## Problem requirements:
Repeat exactly the lines from the start of the entries below through the line containing "The starting minibinder". Omit the rest.

[Stored items from a collection]
^^^^
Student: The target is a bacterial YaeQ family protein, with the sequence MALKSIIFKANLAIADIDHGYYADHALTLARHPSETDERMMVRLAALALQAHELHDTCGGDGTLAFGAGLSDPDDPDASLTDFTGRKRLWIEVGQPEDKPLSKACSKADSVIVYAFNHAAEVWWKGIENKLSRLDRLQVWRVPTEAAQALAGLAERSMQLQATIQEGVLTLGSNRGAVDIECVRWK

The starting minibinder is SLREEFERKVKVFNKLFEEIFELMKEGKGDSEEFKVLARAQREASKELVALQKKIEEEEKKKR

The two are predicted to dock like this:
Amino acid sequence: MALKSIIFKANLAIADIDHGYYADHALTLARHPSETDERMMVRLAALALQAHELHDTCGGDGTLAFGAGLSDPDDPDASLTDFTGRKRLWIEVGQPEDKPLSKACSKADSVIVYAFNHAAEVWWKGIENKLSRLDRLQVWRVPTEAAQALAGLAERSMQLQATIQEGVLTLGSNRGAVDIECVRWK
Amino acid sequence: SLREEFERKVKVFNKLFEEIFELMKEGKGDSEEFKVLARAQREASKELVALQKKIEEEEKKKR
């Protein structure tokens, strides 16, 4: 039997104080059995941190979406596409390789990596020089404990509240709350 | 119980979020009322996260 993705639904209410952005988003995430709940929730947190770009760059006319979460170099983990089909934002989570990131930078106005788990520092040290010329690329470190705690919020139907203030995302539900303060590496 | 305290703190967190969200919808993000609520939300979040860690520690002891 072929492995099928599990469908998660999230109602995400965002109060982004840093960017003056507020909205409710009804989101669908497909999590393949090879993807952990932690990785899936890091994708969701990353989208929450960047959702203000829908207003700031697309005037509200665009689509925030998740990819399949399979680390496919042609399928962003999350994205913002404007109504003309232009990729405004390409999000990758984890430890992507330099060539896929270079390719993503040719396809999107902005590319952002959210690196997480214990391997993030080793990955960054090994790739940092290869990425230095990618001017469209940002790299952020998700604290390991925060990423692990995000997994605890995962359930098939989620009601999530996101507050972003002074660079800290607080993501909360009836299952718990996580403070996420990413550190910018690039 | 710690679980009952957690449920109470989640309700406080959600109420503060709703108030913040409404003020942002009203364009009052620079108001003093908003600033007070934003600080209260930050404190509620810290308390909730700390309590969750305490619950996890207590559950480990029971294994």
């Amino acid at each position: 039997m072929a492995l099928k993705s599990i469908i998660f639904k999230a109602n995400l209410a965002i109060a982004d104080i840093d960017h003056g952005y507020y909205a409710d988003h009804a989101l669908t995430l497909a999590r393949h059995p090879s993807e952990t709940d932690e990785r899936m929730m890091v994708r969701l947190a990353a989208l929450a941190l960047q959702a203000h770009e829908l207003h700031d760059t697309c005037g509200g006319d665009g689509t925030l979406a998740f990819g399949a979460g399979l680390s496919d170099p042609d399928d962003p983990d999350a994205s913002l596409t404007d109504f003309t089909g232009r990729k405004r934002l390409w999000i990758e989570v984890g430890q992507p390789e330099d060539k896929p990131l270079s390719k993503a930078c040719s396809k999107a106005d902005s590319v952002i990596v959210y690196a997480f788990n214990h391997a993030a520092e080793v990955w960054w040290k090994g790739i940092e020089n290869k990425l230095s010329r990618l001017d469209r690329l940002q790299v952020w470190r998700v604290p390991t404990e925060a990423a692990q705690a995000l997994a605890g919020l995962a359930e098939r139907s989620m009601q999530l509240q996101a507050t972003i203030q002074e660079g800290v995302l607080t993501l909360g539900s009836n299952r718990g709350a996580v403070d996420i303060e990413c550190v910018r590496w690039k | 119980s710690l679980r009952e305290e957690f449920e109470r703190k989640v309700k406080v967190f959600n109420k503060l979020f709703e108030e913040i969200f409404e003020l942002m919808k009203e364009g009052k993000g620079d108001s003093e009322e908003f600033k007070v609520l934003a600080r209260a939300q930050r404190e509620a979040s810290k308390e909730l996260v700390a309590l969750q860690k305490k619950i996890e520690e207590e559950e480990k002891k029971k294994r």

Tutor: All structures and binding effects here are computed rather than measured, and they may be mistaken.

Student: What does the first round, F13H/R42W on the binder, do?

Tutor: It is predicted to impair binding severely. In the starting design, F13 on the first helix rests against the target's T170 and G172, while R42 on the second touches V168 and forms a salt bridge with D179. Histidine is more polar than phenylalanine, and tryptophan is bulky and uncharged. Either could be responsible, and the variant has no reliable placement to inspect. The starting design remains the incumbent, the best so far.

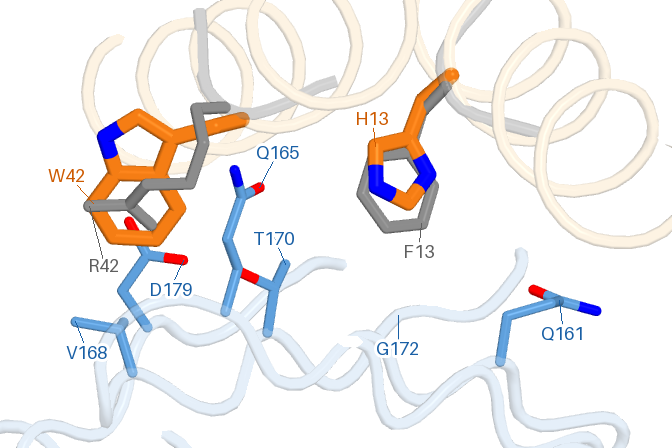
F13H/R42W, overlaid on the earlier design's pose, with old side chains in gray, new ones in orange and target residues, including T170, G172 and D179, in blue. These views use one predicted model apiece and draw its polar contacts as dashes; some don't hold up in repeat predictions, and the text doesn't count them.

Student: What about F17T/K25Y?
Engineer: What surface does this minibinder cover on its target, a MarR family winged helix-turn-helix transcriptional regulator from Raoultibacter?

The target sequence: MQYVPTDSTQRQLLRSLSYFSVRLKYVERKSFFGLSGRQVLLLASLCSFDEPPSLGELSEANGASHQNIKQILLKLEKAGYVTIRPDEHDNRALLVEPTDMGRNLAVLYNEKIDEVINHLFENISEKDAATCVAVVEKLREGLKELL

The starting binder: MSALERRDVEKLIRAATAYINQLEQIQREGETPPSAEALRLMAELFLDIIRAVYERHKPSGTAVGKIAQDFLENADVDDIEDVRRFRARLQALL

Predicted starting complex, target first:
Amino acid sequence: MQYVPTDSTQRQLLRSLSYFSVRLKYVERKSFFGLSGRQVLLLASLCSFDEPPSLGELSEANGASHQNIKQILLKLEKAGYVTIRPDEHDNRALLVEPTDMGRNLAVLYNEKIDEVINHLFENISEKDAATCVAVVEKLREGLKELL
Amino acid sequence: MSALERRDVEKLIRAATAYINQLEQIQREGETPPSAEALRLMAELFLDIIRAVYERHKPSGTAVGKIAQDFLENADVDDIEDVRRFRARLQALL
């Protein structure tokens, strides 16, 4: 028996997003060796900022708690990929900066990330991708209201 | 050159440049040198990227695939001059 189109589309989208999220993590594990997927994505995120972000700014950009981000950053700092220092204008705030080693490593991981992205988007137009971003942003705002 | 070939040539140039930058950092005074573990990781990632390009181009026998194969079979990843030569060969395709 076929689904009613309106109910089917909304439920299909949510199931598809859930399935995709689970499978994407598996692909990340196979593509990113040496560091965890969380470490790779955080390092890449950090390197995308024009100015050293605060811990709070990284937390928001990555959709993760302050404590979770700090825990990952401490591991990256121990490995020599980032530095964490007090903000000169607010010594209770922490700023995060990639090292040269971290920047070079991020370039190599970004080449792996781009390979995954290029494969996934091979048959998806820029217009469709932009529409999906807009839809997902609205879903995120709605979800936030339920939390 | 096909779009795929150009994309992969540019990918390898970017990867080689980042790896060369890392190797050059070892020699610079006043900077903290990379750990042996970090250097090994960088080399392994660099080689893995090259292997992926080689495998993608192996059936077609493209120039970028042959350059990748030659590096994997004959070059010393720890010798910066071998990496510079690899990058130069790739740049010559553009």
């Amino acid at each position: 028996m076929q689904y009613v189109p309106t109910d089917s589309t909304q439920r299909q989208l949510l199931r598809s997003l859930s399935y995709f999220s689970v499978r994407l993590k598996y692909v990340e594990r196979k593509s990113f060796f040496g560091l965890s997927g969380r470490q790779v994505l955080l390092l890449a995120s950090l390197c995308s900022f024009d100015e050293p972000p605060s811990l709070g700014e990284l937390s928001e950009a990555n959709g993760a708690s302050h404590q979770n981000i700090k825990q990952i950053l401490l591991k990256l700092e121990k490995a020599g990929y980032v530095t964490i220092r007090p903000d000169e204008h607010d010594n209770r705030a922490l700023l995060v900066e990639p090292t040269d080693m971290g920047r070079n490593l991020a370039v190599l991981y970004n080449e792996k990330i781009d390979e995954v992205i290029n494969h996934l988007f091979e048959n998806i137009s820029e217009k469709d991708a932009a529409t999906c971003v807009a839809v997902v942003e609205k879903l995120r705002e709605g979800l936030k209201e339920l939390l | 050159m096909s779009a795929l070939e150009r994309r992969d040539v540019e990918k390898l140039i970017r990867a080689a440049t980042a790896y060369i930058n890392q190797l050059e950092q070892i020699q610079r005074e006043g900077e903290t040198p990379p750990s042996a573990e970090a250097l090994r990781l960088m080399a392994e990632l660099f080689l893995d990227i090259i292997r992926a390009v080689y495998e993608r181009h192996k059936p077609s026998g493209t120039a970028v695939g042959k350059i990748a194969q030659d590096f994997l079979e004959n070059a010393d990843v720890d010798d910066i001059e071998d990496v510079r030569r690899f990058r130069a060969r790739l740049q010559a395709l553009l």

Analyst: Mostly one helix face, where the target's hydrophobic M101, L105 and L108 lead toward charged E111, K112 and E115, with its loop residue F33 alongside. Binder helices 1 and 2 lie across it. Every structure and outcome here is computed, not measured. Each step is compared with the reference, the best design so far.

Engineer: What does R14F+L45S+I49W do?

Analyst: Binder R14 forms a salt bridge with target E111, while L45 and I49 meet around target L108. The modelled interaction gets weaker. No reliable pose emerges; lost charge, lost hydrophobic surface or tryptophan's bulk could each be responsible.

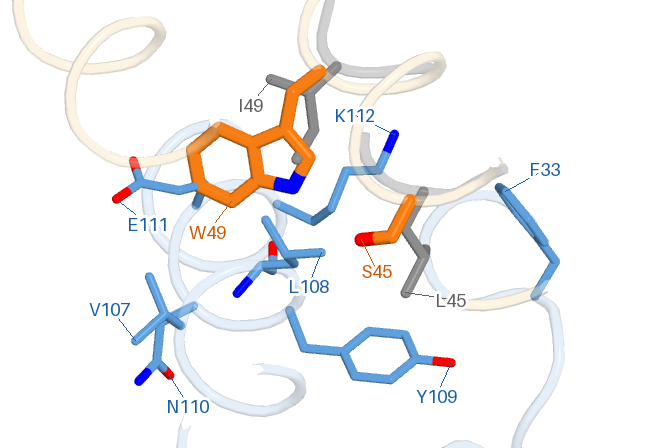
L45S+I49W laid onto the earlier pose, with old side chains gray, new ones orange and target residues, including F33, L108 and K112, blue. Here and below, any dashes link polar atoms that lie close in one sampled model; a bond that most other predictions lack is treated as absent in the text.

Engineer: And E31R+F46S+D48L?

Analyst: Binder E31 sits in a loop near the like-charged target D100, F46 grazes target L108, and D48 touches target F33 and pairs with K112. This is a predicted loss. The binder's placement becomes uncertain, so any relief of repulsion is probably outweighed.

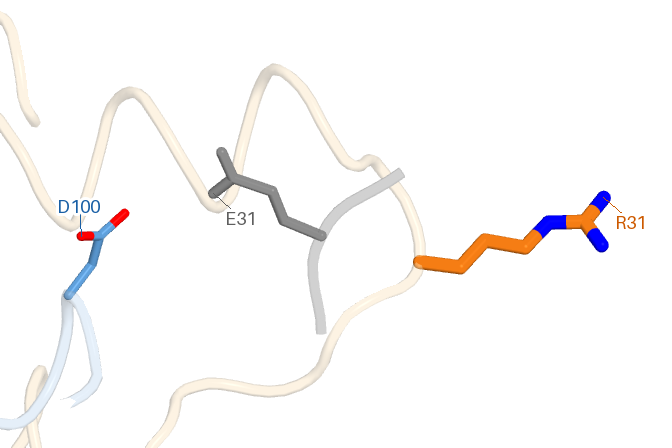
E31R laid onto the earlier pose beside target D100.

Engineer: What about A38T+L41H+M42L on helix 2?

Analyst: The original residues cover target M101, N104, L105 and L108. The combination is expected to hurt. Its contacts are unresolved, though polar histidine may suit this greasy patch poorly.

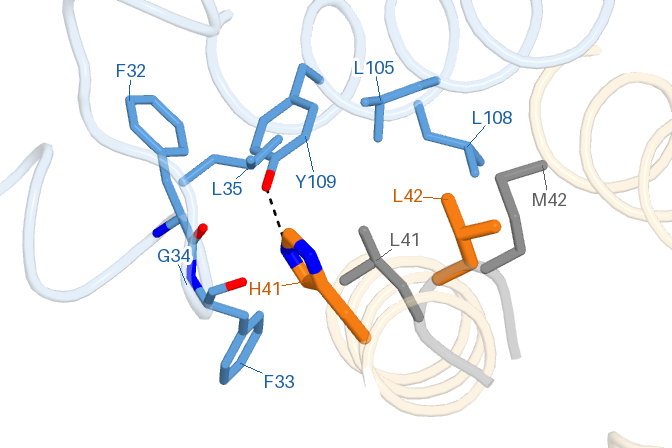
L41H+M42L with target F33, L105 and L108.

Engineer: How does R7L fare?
^^^^
## Solution below:
Student: The target is a bacterial YaeQ family protein, with the sequence MALKSIIFKANLAIADIDHGYYADHALTLARHPSETDERMMVRLAALALQAHELHDTCGGDGTLAFGAGLSDPDDPDASLTDFTGRKRLWIEVGQPEDKPLSKACSKADSVIVYAFNHAAEVWWKGIENKLSRLDRLQVWRVPTEAAQALAGLAERSMQLQATIQEGVLTLGSNRGAVDIECVRWK

The starting minibinder is SLREEFERKVKVFNKLFEEIFELMKEGKGDSEEFKVLARAQREASKELVALQKKIEEEEKKKR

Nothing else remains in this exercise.